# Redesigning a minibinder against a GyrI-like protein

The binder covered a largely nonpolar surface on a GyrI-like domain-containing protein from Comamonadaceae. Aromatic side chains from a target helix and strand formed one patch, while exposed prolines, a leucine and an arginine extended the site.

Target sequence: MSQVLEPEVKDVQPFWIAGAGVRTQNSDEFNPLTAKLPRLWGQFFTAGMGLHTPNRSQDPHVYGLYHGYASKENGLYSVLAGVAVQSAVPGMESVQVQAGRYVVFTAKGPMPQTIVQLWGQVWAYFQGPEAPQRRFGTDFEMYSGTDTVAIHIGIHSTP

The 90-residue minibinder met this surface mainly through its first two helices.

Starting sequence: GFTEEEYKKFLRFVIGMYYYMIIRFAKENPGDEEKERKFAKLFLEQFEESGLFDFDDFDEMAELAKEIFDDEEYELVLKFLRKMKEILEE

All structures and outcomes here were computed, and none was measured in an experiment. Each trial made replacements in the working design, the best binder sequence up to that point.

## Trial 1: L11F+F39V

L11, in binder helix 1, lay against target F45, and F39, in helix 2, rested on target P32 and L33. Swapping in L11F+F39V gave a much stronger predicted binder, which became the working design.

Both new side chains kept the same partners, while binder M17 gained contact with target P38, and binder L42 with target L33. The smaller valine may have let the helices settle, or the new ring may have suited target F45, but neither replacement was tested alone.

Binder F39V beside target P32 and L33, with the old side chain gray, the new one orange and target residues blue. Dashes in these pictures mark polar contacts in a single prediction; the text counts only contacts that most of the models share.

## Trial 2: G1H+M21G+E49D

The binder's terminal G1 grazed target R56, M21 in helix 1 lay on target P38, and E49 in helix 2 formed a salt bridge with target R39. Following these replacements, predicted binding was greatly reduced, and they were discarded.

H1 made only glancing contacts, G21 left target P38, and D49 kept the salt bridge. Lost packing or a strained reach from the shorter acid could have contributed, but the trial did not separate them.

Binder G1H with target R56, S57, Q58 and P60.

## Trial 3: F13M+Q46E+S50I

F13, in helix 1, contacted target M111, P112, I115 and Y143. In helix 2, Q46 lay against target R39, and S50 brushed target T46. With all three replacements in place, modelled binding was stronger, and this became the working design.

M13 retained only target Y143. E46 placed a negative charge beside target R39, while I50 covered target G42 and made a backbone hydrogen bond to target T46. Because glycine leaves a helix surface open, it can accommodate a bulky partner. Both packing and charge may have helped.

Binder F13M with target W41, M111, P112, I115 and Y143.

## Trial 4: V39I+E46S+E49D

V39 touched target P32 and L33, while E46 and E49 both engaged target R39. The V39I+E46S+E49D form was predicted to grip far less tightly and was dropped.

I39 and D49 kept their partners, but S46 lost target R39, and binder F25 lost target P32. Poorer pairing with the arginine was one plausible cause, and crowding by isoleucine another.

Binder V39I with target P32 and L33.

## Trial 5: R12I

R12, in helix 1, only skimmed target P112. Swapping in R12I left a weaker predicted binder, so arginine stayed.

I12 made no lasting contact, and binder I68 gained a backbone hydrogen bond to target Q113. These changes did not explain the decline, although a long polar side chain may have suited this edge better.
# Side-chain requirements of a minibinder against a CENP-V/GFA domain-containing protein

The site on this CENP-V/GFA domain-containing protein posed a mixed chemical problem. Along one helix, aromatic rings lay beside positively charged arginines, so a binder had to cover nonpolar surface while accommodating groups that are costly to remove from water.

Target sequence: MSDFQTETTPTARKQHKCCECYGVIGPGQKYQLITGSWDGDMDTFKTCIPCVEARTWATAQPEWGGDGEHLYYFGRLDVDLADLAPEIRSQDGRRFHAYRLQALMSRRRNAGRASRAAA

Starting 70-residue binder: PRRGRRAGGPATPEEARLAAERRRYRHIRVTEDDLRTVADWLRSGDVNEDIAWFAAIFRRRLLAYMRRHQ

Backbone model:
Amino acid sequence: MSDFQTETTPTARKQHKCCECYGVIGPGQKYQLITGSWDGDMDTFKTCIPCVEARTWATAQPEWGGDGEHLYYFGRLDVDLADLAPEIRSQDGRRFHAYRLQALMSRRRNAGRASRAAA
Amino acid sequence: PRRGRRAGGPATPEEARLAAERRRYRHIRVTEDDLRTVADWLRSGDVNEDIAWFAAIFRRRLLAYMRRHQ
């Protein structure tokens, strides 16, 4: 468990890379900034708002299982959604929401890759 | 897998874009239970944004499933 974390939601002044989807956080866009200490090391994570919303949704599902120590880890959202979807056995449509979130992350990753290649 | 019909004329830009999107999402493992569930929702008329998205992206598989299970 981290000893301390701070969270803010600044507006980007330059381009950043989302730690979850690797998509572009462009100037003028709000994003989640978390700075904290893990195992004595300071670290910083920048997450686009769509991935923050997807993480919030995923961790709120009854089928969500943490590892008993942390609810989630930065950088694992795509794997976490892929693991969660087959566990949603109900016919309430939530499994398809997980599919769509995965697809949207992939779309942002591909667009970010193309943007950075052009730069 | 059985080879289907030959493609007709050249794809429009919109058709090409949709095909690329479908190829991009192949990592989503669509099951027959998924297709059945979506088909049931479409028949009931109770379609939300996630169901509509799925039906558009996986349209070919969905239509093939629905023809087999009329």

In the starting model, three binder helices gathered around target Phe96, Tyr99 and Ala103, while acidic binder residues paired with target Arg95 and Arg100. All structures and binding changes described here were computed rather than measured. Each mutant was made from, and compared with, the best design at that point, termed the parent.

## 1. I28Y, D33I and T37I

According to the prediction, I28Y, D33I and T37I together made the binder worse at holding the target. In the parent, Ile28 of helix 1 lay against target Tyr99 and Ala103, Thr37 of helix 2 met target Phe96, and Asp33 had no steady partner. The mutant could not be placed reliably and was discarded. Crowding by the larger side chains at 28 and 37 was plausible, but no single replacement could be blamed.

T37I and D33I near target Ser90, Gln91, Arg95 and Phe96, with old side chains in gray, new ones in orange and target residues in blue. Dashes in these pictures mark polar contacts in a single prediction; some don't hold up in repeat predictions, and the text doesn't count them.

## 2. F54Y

» **About this exercise**
Retype the records above in full, exactly as they appear.

» **Exercise result**
# Redesigning a minibinder against a GyrI-like protein

The binder covered a largely nonpolar surface on a GyrI-like domain-containing protein from Comamonadaceae. Aromatic side chains from a target helix and strand formed one patch, while exposed prolines, a leucine and an arginine extended the site.

Target sequence: MSQVLEPEVKDVQPFWIAGAGVRTQNSDEFNPLTAKLPRLWGQFFTAGMGLHTPNRSQDPHVYGLYHGYASKENGLYSVLAGVAVQSAVPGMESVQVQAGRYVVFTAKGPMPQTIVQLWGQVWAYFQGPEAPQRRFGTDFEMYSGTDTVAIHIGIHSTP

The 90-residue minibinder met this surface mainly through its first two helices.

Starting sequence: GFTEEEYKKFLRFVIGMYYYMIIRFAKENPGDEEKERKFAKLFLEQFEESGLFDFDDFDEMAELAKEIFDDEEYELVLKFLRKMKEILEE

All structures and outcomes here were computed, and none was measured in an experiment. Each trial made replacements in the working design, the best binder sequence up to that point.

## Trial 1: L11F+F39V

L11, in binder helix 1, lay against target F45, and F39, in helix 2, rested on target P32 and L33. Swapping in L11F+F39V gave a much stronger predicted binder, which became the working design.

Both new side chains kept the same partners, while binder M17 gained contact with target P38, and binder L42 with target L33. The smaller valine may have let the helices settle, or the new ring may have suited target F45, but neither replacement was tested alone.

Binder F39V beside target P32 and L33, with the old side chain gray, the new one orange and target residues blue. Dashes in these pictures mark polar contacts in a single prediction; the text counts only contacts that most of the models share.

## Trial 2: G1H+M21G+E49D

The binder's terminal G1 grazed target R56, M21 in helix 1 lay on target P38, and E49 in helix 2 formed a salt bridge with target R39. Following these replacements, predicted binding was greatly reduced, and they were discarded.

H1 made only glancing contacts, G21 left target P38, and D49 kept the salt bridge. Lost packing or a strained reach from the shorter acid could have contributed, but the trial did not separate them.

Binder G1H with target R56, S57, Q58 and P60.

## Trial 3: F13M+Q46E+S50I

F13, in helix 1, contacted target M111, P112, I115 and Y143. In helix 2, Q46 lay against target R39, and S50 brushed target T46. With all three replacements in place, modelled binding was stronger, and this became the working design.

M13 retained only target Y143. E46 placed a negative charge beside target R39, while I50 covered target G42 and made a backbone hydrogen bond to target T46. Because glycine leaves a helix surface open, it can accommodate a bulky partner. Both packing and charge may have helped.

Binder F13M with target W41, M111, P112, I115 and Y143.

## Trial 4: V39I+E46S+E49D

V39 touched target P32 and L33, while E46 and E49 both engaged target R39. The V39I+E46S+E49D form was predicted to grip far less tightly and was dropped.

I39 and D49 kept their partners, but S46 lost target R39, and binder F25 lost target P32. Poorer pairing with the arginine was one plausible cause, and crowding by isoleucine another.

Binder V39I with target P32 and L33.

## Trial 5: R12I

R12, in helix 1, only skimmed target P112. Swapping in R12I left a weaker predicted binder, so arginine stayed.

I12 made no lasting contact, and binder I68 gained a backbone hydrogen bond to target Q113. These changes did not explain the decline, although a long polar side chain may have suited this edge better.
# Side-chain requirements of a minibinder against a CENP-V/GFA domain-containing protein

The site on this CENP-V/GFA domain-containing protein posed a mixed chemical problem. Along one helix, aromatic rings lay beside positively charged arginines, so a binder had to cover nonpolar surface while accommodating groups that are costly to remove from water.

Target sequence: MSDFQTETTPTARKQHKCCECYGVIGPGQKYQLITGSWDGDMDTFKTCIPCVEARTWATAQPEWGGDGEHLYYFGRLDVDLADLAPEIRSQDGRRFHAYRLQALMSRRRNAGRASRAAA

Starting 70-residue binder: PRRGRRAGGPATPEEARLAAERRRYRHIRVTEDDLRTVADWLRSGDVNEDIAWFAAIFRRRLLAYMRRHQ

Backbone model:
Amino acid sequence: MSDFQTETTPTARKQHKCCECYGVIGPGQKYQLITGSWDGDMDTFKTCIPCVEARTWATAQPEWGGDGEHLYYFGRLDVDLADLAPEIRSQDGRRFHAYRLQALMSRRRNAGRASRAAA
Amino acid sequence: PRRGRRAGGPATPEEARLAAERRRYRHIRVTEDDLRTVADWLRSGDVNEDIAWFAAIFRRRLLAYMRRHQ
């Protein structure tokens, strides 16, 4: 468990890379900034708002299982959604929401890759 | 897998874009239970944004499933 974390939601002044989807956080866009200490090391994570919303949704599902120590880890959202979807056995449509979130992350990753290649 | 019909004329830009999107999402493992569930929702008329998205992206598989299970 981290000893301390701070969270803010600044507006980007330059381009950043989302730690979850690797998509572009462009100037003028709000994003989640978390700075904290893990195992004595300071670290910083920048997450686009769509991935923050997807993480919030995923961790709120009854089928969500943490590892008993942390609810989630930065950088694992795509794997976490892929693991969660087959566990949603109900016919309430939530499994398809997980599919769509995965697809949207992939779309942002591909667009970010193309943007950075052009730069 | 059985080879289907030959493609007709050249794809429009919109058709090409949709095909690329479908190829991009192949990592989503669509099951027959998924297709059945979506088909049931479409028949009931109770379609939300996630169901509509799925039906558009996986349209070919969905239509093939629905023809087999009329």

In the starting model, three binder helices gathered around target Phe96, Tyr99 and Ala103, while acidic binder residues paired with target Arg95 and Arg100. All structures and binding changes described here were computed rather than measured. Each mutant was made from, and compared with, the best design at that point, termed the parent.

## 1. I28Y, D33I and T37I

According to the prediction, I28Y, D33I and T37I together made the binder worse at holding the target. In the parent, Ile28 of helix 1 lay against target Tyr99 and Ala103, Thr37 of helix 2 met target Phe96, and Asp33 had no steady partner. The mutant could not be placed reliably and was discarded. Crowding by the larger side chains at 28 and 37 was plausible, but no single replacement could be blamed.

T37I and D33I near target Ser90, Gln91, Arg95 and Phe96, with old side chains in gray, new ones in orange and target residues in blue. Dashes in these pictures mark polar contacts in a single prediction; some don't hold up in repeat predictions, and the text doesn't count them.

## 2. F54Y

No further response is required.